**Input data:**
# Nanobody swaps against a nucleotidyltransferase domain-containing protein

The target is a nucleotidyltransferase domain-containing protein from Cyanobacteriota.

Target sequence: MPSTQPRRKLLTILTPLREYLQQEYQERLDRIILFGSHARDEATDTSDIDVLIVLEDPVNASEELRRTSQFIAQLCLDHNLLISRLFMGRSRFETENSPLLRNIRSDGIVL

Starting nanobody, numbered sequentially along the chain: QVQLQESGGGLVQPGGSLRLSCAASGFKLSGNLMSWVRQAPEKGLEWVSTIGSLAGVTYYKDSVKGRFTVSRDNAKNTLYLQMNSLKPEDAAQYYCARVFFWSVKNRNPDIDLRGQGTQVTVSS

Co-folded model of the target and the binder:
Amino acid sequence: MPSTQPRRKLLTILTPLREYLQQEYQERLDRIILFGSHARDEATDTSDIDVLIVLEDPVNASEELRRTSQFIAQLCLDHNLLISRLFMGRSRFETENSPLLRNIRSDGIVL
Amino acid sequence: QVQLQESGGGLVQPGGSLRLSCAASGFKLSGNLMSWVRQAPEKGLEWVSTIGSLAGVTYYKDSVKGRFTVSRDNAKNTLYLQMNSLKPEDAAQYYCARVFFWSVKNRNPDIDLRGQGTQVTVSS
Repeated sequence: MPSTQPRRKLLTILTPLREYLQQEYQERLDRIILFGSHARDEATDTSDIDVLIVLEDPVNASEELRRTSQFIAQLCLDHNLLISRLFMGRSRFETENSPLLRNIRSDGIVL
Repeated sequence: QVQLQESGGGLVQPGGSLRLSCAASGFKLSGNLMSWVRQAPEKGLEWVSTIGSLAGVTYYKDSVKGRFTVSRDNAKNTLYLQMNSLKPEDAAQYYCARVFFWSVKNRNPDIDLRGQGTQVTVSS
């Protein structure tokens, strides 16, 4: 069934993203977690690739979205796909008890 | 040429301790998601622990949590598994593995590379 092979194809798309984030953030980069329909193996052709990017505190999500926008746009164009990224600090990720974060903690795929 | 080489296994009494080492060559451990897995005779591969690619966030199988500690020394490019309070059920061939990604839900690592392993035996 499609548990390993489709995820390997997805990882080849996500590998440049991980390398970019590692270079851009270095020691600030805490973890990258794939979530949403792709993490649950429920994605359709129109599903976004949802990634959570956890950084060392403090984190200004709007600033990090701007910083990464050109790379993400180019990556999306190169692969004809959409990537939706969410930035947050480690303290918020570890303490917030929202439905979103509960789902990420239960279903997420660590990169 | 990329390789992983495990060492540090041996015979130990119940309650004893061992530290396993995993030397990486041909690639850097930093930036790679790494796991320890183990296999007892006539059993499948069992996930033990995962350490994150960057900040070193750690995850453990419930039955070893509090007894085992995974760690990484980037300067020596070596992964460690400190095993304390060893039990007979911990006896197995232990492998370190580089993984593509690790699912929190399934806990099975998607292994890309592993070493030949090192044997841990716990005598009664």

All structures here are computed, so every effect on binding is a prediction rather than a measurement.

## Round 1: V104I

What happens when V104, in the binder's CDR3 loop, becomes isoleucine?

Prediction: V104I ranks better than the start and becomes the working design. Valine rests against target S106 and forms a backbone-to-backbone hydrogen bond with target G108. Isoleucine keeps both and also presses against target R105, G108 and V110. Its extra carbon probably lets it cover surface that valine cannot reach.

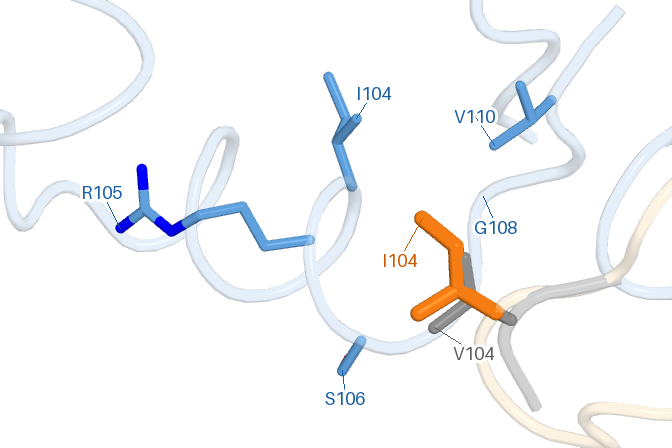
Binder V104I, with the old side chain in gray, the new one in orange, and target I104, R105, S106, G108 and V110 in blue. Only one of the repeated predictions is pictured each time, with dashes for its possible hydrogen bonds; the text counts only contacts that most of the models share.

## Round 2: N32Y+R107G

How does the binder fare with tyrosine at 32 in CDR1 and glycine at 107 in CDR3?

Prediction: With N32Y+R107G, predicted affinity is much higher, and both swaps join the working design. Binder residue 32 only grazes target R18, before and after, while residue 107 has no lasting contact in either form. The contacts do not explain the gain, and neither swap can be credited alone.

**Exercise objective:**
In the entries above, find the line holding "All structures here" and the line holding "Prediction: V104I ranks", then retype exactly those two lines and every line between them, and nothing else.

**Output for this task:**
All structures here are computed, so every effect on binding is a prediction rather than a measurement.

## Round 1: V104I

What happens when V104, in the binder's CDR3 loop, becomes isoleucine?

Prediction: V104I ranks better than the start and becomes the working design. Valine rests against target S106 and forms a backbone-to-backbone hydrogen bond with target G108. Isoleucine keeps both and also presses against target R105, G108 and V110. Its extra carbon probably lets it cover surface that valine cannot reach.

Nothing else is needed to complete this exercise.